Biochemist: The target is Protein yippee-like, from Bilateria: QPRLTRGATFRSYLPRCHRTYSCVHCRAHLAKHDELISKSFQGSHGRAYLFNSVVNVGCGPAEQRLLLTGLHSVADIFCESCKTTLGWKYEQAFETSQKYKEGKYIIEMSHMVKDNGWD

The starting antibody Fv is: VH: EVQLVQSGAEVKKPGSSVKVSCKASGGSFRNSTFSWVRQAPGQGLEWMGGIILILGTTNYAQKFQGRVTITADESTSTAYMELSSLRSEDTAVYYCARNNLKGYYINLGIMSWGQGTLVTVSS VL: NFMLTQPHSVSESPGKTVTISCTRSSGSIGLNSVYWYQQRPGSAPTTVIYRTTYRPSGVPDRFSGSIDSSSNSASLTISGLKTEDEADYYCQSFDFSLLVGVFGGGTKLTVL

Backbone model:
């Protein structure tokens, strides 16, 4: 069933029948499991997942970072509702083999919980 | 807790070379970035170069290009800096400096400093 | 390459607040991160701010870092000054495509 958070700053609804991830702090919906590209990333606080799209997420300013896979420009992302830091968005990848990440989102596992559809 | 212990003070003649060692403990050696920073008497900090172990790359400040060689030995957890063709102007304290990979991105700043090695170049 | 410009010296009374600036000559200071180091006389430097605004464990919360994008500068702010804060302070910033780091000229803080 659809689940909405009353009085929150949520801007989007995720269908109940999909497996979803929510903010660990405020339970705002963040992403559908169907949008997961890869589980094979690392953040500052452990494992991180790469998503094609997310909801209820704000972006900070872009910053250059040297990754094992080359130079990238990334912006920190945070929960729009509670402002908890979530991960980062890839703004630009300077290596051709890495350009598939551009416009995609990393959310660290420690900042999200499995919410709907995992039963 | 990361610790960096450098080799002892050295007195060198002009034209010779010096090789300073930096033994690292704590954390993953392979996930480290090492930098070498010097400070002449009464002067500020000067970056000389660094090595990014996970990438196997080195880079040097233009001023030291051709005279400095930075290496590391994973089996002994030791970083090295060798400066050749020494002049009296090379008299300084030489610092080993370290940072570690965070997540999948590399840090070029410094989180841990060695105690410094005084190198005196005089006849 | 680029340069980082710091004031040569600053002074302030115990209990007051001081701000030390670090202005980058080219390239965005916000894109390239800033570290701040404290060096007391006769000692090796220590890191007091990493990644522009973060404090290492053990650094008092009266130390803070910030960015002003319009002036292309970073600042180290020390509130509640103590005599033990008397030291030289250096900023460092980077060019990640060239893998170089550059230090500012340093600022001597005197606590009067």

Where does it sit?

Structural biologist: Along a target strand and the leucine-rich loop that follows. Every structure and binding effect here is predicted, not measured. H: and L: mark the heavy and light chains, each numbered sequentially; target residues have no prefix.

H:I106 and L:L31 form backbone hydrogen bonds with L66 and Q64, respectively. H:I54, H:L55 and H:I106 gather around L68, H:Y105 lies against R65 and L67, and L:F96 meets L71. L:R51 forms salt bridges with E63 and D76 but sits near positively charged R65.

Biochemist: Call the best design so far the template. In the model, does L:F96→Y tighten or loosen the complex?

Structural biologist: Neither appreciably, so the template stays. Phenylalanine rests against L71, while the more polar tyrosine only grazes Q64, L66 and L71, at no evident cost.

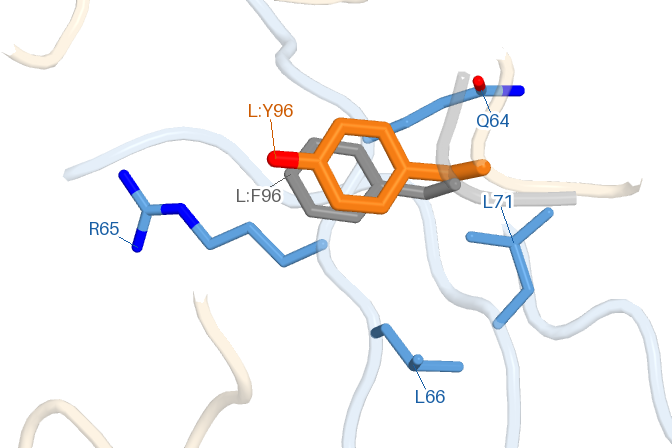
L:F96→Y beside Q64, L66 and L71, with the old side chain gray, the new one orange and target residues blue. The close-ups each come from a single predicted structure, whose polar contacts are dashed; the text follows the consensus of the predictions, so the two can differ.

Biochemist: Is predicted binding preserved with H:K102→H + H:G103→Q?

--

**WORK REQUEST**
Give the records back exactly. Leave the pictures out.

**EXERCISE OUTPUT**
Biochemist: The target is Protein yippee-like, from Bilateria: QPRLTRGATFRSYLPRCHRTYSCVHCRAHLAKHDELISKSFQGSHGRAYLFNSVVNVGCGPAEQRLLLTGLHSVADIFCESCKTTLGWKYEQAFETSQKYKEGKYIIEMSHMVKDNGWD

The starting antibody Fv is: VH: EVQLVQSGAEVKKPGSSVKVSCKASGGSFRNSTFSWVRQAPGQGLEWMGGIILILGTTNYAQKFQGRVTITADESTSTAYMELSSLRSEDTAVYYCARNNLKGYYINLGIMSWGQGTLVTVSS VL: NFMLTQPHSVSESPGKTVTISCTRSSGSIGLNSVYWYQQRPGSAPTTVIYRTTYRPSGVPDRFSGSIDSSSNSASLTISGLKTEDEADYYCQSFDFSLLVGVFGGGTKLTVL

Backbone model:
């Protein structure tokens, strides 16, 4: 069933029948499991997942970072509702083999919980 | 807790070379970035170069290009800096400096400093 | 390459607040991160701010870092000054495509 958070700053609804991830702090919906590209990333606080799209997420300013896979420009992302830091968005990848990440989102596992559809 | 212990003070003649060692403990050696920073008497900090172990790359400040060689030995957890063709102007304290990979991105700043090695170049 | 410009010296009374600036000559200071180091006389430097605004464990919360994008500068702010804060302070910033780091000229803080 659809689940909405009353009085929150949520801007989007995720269908109940999909497996979803929510903010660990405020339970705002963040992403559908169907949008997961890869589980094979690392953040500052452990494992991180790469998503094609997310909801209820704000972006900070872009910053250059040297990754094992080359130079990238990334912006920190945070929960729009509670402002908890979530991960980062890839703004630009300077290596051709890495350009598939551009416009995609990393959310660290420690900042999200499995919410709907995992039963 | 990361610790960096450098080799002892050295007195060198002009034209010779010096090789300073930096033994690292704590954390993953392979996930480290090492930098070498010097400070002449009464002067500020000067970056000389660094090595990014996970990438196997080195880079040097233009001023030291051709005279400095930075290496590391994973089996002994030791970083090295060798400066050749020494002049009296090379008299300084030489610092080993370290940072570690965070997540999948590399840090070029410094989180841990060695105690410094005084190198005196005089006849 | 680029340069980082710091004031040569600053002074302030115990209990007051001081701000030390670090202005980058080219390239965005916000894109390239800033570290701040404290060096007391006769000692090796220590890191007091990493990644522009973060404090290492053990650094008092009266130390803070910030960015002003319009002036292309970073600042180290020390509130509640103590005599033990008397030291030289250096900023460092980077060019990640060239893998170089550059230090500012340093600022001597005197606590009067």

Where does it sit?

Structural biologist: Along a target strand and the leucine-rich loop that follows. Every structure and binding effect here is predicted, not measured. H: and L: mark the heavy and light chains, each numbered sequentially; target residues have no prefix.

H:I106 and L:L31 form backbone hydrogen bonds with L66 and Q64, respectively. H:I54, H:L55 and H:I106 gather around L68, H:Y105 lies against R65 and L67, and L:F96 meets L71. L:R51 forms salt bridges with E63 and D76 but sits near positively charged R65.

Biochemist: Call the best design so far the template. In the model, does L:F96→Y tighten or loosen the complex?

Structural biologist: Neither appreciably, so the template stays. Phenylalanine rests against L71, while the more polar tyrosine only grazes Q64, L66 and L71, at no evident cost.

L:F96→Y beside Q64, L66 and L71, with the old side chain gray, the new one orange and target residues blue. The close-ups each come from a single predicted structure, whose polar contacts are dashed; the text follows the consensus of the predictions, so the two can differ.

Biochemist: Is predicted binding preserved with H:K102→H + H:G103→Q?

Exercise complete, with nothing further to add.